Aumentó el ritmo, embistiéndola sin piedad, su polla golpeando su útero con cada embestida. Su cuerpo se tensó, sus músculos temblando bajo el esfuerzo. Ella se retorció debajo de él, su coño estallando en un orgasmo húmedo que bañó su polla con su jugo caliente. No pudo contenerse más, su leche hirviendo en sus bolas, lista para ser liberada.

Se corrió dentro de ella, su semen llenando su coño en un chorro caliente y espeso. Sus gemidos se ahogaron en el viento salado, mezclándose con el susurro del mar. Se quedaron allí, jadeando, sus cuerpos unidos en un abrazo sudoroso, mientras el mundo a su alrededor parecía detenerse. El mar, testigo silencioso, susurraba su secreto, llevándolo consigo en cada ola que rompía en la orilla.

En ese momento, no había oficina, no había horarios, no había reglas. Solo existían ellos, sus cuerpos desnudos, su pasión desatada y el mar que guardaba su secreto. La arena, caliente y granulosa, se pegaba a sus pieles, pero no les importaba. Estaban en su propio mundo, un mundo donde el único lenguaje era el del deseo y el placer.
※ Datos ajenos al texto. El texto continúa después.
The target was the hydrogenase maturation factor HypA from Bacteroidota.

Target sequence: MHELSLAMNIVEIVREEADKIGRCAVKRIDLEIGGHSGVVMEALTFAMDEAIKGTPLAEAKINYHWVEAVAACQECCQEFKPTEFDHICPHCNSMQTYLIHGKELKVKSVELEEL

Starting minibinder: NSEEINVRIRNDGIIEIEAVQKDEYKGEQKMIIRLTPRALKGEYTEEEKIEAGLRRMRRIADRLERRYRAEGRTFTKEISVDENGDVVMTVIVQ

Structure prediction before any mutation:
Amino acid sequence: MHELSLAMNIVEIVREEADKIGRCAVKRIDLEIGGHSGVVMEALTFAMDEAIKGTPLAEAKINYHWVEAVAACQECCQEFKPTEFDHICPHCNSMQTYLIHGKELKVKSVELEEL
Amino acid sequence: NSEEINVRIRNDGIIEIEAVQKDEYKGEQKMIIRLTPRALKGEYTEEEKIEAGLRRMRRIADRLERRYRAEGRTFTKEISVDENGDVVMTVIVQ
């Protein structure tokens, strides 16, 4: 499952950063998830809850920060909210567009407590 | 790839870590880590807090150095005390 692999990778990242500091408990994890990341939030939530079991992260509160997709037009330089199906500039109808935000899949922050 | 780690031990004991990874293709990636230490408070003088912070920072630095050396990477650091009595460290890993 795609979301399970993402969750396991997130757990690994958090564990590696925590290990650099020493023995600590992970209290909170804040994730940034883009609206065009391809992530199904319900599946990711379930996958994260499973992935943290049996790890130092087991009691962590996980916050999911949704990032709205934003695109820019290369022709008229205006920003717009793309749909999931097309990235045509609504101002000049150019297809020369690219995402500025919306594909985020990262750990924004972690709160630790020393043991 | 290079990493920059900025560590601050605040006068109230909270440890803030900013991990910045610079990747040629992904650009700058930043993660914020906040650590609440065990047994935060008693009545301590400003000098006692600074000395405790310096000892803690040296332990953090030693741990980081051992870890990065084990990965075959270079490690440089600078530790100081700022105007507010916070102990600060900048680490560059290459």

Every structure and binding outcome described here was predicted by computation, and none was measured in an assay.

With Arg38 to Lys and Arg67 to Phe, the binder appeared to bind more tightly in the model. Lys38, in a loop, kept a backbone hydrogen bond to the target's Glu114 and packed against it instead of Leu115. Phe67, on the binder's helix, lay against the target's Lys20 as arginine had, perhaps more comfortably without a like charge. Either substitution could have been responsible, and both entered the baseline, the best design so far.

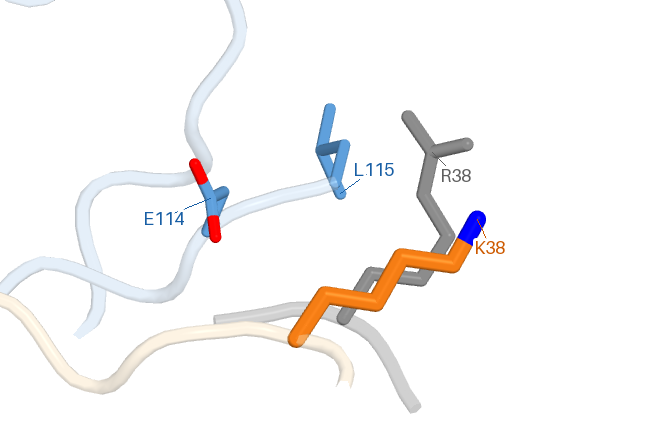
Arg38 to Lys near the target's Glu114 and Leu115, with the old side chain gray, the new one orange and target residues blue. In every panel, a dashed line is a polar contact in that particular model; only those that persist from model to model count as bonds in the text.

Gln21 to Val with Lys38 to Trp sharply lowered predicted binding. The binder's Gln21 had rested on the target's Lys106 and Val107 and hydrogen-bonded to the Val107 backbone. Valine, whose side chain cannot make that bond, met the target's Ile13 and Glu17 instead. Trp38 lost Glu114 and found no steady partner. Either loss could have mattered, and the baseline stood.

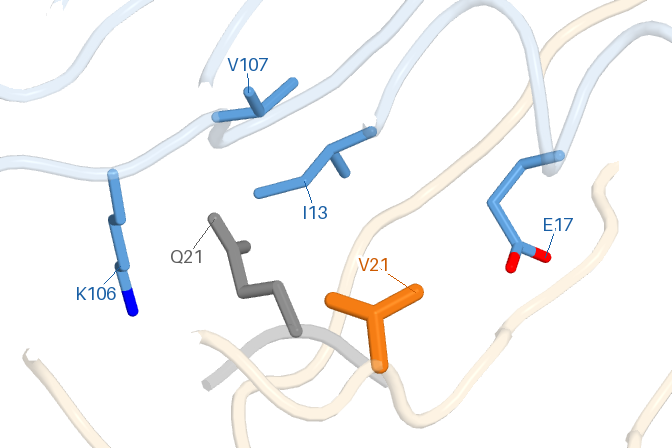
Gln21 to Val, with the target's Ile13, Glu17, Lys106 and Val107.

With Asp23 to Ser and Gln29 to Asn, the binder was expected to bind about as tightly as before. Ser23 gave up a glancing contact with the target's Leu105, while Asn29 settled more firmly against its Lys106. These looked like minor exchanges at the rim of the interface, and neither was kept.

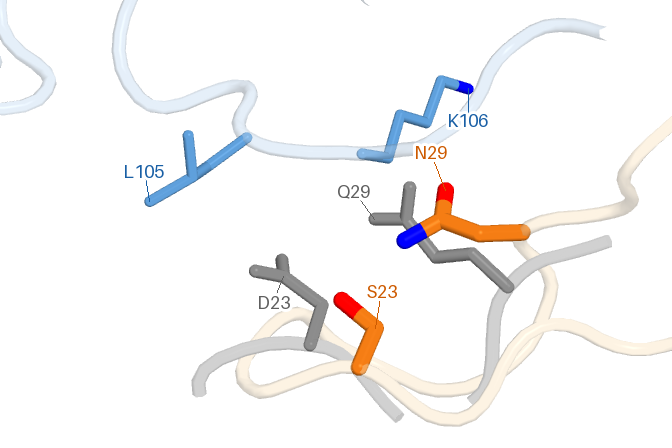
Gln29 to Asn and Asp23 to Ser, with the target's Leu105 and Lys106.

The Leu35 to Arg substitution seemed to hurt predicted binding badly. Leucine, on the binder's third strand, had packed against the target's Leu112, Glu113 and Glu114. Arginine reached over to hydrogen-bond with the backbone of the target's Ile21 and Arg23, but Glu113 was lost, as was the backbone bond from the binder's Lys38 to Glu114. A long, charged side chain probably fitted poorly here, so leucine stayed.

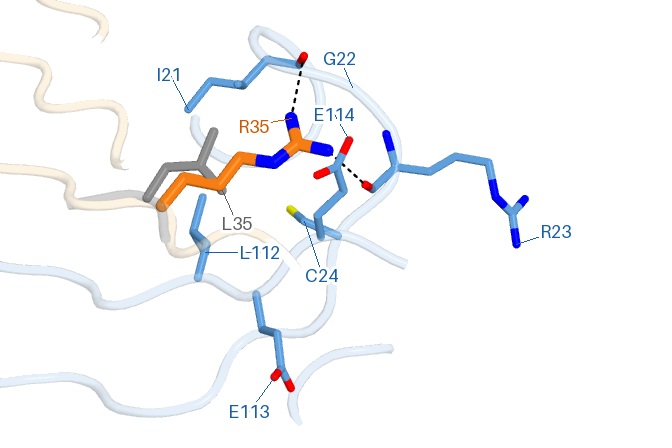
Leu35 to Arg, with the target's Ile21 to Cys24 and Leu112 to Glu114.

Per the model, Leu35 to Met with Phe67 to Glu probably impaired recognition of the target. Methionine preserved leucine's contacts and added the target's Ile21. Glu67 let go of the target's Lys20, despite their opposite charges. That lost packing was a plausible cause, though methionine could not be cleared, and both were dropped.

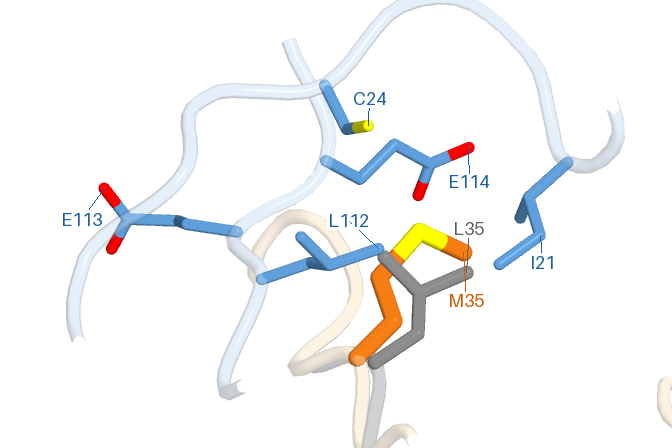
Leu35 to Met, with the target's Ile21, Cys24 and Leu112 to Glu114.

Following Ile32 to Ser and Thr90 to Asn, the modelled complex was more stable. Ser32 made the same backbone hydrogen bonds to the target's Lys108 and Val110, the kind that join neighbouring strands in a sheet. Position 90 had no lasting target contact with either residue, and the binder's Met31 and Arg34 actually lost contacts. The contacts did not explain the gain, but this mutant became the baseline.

Él la miró, su respiración aún entrecortada, y sonrió. Ella le devolvió la sonrisa, sus ojos brillando con una mezcla de satisfacción y complicidad. No hacían falta palabras. El lenguaje de sus cuerpos había dicho todo lo que necesitaban saber. Y mientras el sol seguía su curso, calentando sus pieles y secando su sudor, supieron que ese momento sería un recuerdo imborrable, un secreto que el mar llevaría consigo para siempre.